### What you are asked to do
Wherever the listing has a line with the string "Substitutions", copy that line out.

### Record extracts
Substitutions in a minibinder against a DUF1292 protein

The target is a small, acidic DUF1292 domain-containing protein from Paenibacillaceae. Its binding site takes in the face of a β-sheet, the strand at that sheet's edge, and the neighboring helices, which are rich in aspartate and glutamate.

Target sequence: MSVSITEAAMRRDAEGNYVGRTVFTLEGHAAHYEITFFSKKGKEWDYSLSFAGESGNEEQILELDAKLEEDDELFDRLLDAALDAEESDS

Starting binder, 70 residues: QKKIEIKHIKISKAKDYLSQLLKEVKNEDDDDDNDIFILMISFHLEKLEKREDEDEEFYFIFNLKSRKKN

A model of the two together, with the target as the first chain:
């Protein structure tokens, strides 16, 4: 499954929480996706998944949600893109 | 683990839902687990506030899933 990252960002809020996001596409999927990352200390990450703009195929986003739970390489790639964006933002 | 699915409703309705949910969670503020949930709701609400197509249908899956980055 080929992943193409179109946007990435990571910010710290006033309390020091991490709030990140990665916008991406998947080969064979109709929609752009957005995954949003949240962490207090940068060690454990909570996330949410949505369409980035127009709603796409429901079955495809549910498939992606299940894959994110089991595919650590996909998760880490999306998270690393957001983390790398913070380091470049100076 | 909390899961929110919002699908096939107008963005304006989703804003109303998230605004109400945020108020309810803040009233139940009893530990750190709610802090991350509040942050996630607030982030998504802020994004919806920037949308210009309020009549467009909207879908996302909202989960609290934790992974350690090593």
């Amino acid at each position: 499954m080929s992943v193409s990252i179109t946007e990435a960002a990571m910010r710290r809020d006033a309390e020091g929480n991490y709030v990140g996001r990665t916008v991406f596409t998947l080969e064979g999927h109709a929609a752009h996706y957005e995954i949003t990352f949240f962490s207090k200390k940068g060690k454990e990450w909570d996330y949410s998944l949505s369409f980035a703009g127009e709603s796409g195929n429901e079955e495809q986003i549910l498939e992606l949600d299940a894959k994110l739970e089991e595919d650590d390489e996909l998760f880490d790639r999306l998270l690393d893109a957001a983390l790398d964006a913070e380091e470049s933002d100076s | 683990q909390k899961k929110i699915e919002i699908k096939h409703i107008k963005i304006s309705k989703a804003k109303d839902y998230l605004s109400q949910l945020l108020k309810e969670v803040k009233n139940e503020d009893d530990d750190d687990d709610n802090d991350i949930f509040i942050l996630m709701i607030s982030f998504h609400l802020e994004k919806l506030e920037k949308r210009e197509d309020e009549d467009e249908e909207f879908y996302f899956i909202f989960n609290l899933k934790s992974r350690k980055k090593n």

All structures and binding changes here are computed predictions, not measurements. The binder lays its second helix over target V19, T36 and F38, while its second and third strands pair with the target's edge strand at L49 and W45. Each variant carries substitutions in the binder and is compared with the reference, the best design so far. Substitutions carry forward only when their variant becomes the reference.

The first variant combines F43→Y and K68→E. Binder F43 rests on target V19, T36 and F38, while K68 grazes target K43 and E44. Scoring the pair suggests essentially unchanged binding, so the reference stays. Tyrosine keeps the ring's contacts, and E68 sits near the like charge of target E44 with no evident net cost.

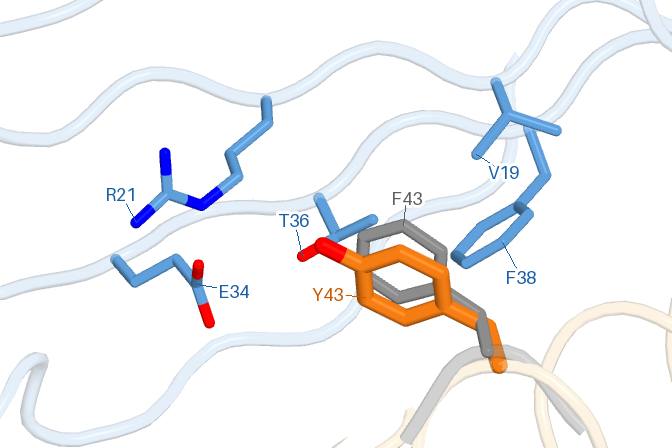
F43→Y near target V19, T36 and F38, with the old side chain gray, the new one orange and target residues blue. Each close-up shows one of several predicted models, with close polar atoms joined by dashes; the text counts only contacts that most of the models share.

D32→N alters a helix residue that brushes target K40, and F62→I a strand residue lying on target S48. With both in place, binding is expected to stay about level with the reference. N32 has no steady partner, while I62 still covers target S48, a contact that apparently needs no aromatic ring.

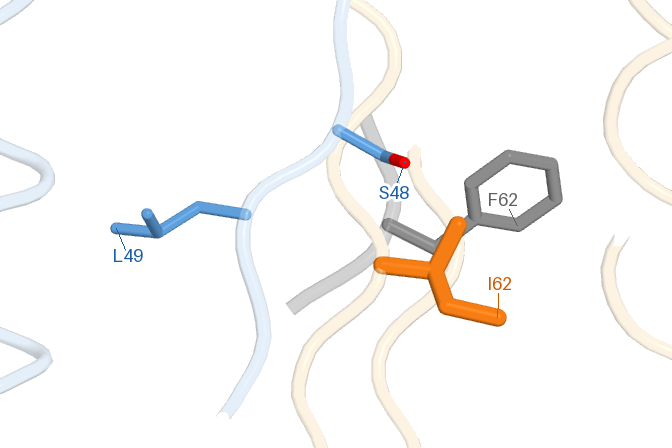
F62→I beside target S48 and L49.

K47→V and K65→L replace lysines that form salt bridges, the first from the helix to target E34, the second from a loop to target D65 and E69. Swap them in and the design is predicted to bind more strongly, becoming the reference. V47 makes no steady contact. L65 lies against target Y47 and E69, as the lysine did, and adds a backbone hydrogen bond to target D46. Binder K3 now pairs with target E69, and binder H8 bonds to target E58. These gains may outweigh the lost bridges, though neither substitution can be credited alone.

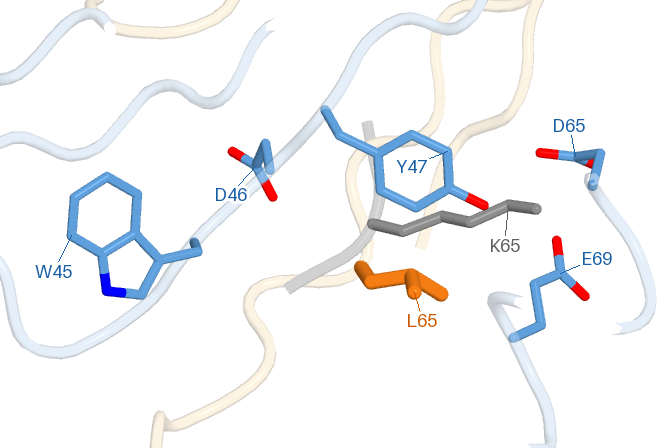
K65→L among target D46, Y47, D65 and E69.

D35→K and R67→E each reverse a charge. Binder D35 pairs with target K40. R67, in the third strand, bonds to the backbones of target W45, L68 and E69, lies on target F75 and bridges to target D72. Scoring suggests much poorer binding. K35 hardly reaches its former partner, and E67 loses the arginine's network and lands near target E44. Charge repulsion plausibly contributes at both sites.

### Reply to the task
Substitutions in a minibinder against a DUF1292 protein
All structures and binding changes here are computed predictions, not measurements. The binder lays its second helix over target V19, T36 and F38, while its second and third strands pair with the target's edge strand at L49 and W45. Each variant carries substitutions in the binder and is compared with the reference, the best design so far. Substitutions carry forward only when their variant becomes the reference.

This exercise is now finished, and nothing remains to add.